Odinkalum made this known on Monday while addressing journalists on the sideline of Human Rights Fiesta in Abuja.
According to him, 26 Nigerian females were killed abroad recently, but there was no serious action was taken by the government.
Odinkalu, who stated that the people were yet to feel a sense of care, said that the Federal Government needed to do more to ensure that every Nigerian life mattered.
He said: “If one white person gets killed in France, our president sends a condolence message.
“It is disappointing that our president does not take it seriously when Nigerians are killed.

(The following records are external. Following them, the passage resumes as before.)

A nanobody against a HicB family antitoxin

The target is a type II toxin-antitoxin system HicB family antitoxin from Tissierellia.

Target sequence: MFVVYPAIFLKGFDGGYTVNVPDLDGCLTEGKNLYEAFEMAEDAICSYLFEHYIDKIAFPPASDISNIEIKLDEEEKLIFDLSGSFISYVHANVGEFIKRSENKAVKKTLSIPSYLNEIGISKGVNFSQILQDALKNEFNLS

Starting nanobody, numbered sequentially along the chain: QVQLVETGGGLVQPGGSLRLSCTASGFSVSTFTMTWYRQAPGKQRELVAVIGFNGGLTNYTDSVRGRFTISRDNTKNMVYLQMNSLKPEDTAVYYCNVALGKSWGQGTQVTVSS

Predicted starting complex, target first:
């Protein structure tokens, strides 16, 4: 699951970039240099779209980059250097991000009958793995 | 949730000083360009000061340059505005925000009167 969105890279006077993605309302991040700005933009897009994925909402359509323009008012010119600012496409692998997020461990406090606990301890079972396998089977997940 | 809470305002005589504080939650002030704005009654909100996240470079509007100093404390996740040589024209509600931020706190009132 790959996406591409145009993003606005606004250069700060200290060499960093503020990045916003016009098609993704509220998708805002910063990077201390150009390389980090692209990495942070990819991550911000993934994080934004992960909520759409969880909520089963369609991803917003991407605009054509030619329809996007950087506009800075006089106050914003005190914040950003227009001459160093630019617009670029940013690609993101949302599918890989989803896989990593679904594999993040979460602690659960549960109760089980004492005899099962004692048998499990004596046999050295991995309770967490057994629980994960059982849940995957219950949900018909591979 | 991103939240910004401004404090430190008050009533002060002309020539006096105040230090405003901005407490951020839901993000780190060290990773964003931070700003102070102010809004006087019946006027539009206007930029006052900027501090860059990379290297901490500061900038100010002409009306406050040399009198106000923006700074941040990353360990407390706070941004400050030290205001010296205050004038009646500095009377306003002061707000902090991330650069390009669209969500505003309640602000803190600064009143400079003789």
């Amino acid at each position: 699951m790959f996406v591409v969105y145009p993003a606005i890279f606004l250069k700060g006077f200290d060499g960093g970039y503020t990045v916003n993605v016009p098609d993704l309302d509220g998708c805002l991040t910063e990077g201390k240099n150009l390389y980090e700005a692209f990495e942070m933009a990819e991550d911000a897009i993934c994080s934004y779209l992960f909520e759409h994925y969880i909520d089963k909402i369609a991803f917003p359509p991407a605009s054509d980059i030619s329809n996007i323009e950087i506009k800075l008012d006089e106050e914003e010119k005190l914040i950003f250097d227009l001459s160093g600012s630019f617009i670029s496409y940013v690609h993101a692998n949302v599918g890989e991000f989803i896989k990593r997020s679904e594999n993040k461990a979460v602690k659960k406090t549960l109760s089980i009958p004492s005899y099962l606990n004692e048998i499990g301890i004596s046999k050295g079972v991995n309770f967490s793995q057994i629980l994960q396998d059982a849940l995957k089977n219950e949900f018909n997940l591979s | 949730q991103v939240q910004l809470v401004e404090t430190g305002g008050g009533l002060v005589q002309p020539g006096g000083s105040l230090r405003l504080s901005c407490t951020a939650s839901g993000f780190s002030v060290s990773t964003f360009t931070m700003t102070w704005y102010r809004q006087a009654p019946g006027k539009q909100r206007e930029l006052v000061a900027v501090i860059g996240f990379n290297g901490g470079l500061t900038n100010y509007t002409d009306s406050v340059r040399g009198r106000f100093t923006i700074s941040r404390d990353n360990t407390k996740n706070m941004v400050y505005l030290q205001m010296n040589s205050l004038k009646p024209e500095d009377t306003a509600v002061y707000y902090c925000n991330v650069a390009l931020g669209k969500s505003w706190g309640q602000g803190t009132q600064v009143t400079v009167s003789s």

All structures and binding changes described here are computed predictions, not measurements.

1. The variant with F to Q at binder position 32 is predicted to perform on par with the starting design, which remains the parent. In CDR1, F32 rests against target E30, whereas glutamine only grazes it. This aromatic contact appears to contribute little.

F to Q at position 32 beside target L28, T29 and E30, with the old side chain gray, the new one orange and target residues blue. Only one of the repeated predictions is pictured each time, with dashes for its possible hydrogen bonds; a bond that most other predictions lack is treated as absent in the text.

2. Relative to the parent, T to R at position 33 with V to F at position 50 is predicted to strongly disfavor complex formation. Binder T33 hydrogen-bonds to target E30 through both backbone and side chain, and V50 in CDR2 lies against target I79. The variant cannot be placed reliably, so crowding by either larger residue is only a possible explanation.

Rather, we get condolence messages being sent out to the rest of the world when their own people are killed.
“If all the Nigerians being killed don’t matter, and one white person killed matters to our president, that tells that you we have a lot of work to do.
“I know that there is no perfect human rights situation anywhere because everywhere it is work-in-progress and Nigeria is the same but we don’t have a choice; we have to make progress.

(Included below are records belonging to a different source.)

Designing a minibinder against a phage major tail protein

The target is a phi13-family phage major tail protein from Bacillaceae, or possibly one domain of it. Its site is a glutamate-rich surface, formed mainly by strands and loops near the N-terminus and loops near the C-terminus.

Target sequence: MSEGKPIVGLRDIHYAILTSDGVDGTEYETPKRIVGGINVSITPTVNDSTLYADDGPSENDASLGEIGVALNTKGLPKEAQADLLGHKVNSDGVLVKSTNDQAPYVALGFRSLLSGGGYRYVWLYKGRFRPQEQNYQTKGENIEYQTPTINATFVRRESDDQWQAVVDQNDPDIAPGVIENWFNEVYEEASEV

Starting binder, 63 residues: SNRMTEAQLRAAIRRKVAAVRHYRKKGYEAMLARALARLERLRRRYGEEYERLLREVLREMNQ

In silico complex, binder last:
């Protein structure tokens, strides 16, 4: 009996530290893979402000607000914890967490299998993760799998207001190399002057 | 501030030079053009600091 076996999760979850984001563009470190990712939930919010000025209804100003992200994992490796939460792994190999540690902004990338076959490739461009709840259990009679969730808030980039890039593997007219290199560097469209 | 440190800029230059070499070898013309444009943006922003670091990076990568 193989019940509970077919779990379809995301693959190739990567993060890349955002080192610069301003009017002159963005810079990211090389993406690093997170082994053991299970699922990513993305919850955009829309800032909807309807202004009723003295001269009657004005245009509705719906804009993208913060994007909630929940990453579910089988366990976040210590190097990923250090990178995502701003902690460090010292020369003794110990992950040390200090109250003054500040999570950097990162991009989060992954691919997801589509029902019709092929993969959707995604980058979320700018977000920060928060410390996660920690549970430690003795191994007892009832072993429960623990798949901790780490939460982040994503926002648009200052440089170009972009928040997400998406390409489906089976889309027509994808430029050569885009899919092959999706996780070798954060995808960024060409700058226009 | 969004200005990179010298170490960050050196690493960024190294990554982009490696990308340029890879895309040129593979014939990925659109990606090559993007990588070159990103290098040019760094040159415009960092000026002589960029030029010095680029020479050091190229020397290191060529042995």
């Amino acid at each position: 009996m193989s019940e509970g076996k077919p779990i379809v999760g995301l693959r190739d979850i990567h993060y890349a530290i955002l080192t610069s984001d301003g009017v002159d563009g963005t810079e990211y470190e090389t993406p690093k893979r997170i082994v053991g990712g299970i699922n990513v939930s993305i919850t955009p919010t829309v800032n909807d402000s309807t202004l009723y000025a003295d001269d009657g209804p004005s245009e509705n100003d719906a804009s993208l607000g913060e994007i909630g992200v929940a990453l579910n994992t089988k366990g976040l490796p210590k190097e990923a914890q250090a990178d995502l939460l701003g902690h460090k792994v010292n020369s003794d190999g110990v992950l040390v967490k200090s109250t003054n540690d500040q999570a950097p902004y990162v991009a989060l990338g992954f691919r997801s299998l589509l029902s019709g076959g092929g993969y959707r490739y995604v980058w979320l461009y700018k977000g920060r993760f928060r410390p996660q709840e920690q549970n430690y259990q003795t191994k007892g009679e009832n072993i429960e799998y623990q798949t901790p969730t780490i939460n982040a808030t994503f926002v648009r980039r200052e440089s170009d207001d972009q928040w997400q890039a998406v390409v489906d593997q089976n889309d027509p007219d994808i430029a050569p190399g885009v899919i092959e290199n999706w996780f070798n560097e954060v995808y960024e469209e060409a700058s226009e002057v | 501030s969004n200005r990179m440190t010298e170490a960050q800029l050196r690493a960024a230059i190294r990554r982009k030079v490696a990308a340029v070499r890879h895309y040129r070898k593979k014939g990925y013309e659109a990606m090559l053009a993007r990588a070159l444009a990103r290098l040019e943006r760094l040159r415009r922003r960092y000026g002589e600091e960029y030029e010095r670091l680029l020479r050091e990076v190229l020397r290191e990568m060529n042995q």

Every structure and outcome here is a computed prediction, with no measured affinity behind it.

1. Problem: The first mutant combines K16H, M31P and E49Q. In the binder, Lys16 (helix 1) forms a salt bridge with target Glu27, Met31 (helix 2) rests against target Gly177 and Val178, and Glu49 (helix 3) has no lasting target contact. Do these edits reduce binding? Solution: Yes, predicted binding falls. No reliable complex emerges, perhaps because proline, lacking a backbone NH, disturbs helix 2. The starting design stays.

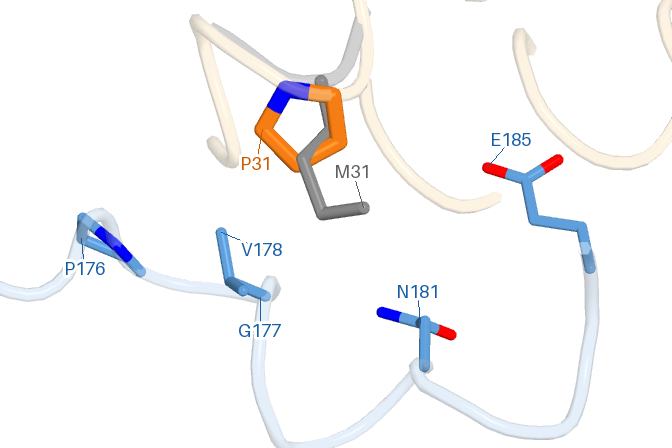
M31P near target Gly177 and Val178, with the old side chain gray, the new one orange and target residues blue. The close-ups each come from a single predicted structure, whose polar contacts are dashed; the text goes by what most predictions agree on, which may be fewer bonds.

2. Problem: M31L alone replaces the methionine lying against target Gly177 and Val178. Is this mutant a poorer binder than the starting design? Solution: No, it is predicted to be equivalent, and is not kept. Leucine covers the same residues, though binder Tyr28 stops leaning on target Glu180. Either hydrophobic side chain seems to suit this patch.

“Nigerian lives must matter.’’
Odinkalu said that though he was not against condoling with the rest of the world, Nigerians also deserved condolence and protection.
He said that this was because Nigerian lives were just as important as European and American lives, adding that that was the point that everyone needed to understand on human rights day.
The former director-general said that there were many things Nigeria needed to get right, especially the rule of law.
He noted that the government was still having problems obeying the court orders on Sheik Ibrahim El-Zakzaky and Sambo Dasuki.
He said that there were also issues with law enforcement abuses by police and other security agents, like the young women who escaped from Boko Haram and got raped by security personnel.
Odinkalu said that part of the reasons for failure to achieve human rights was the impunities of corruption and the absence of effective remedy to bring to book people who stole or plundered the country’s money.
According to him, there are people who have pocketed the budgetary appropriations for hospitals, schools, roads and we have not been able to find those people and bring them to book.
“As a result of that, we cannot provide adequately for our people. So essentially, my first advice is, let us get the rule of law right because if we get it right, everything will work,’’ he said.
He urged Nigerians to stand for each other and that the government should back the people to ensure human rights for all.
“My prayer for Nigerians is `may somebody be there for them at the point of their needs, that point of need is the point at which a human rights need is addressed,’’ he said.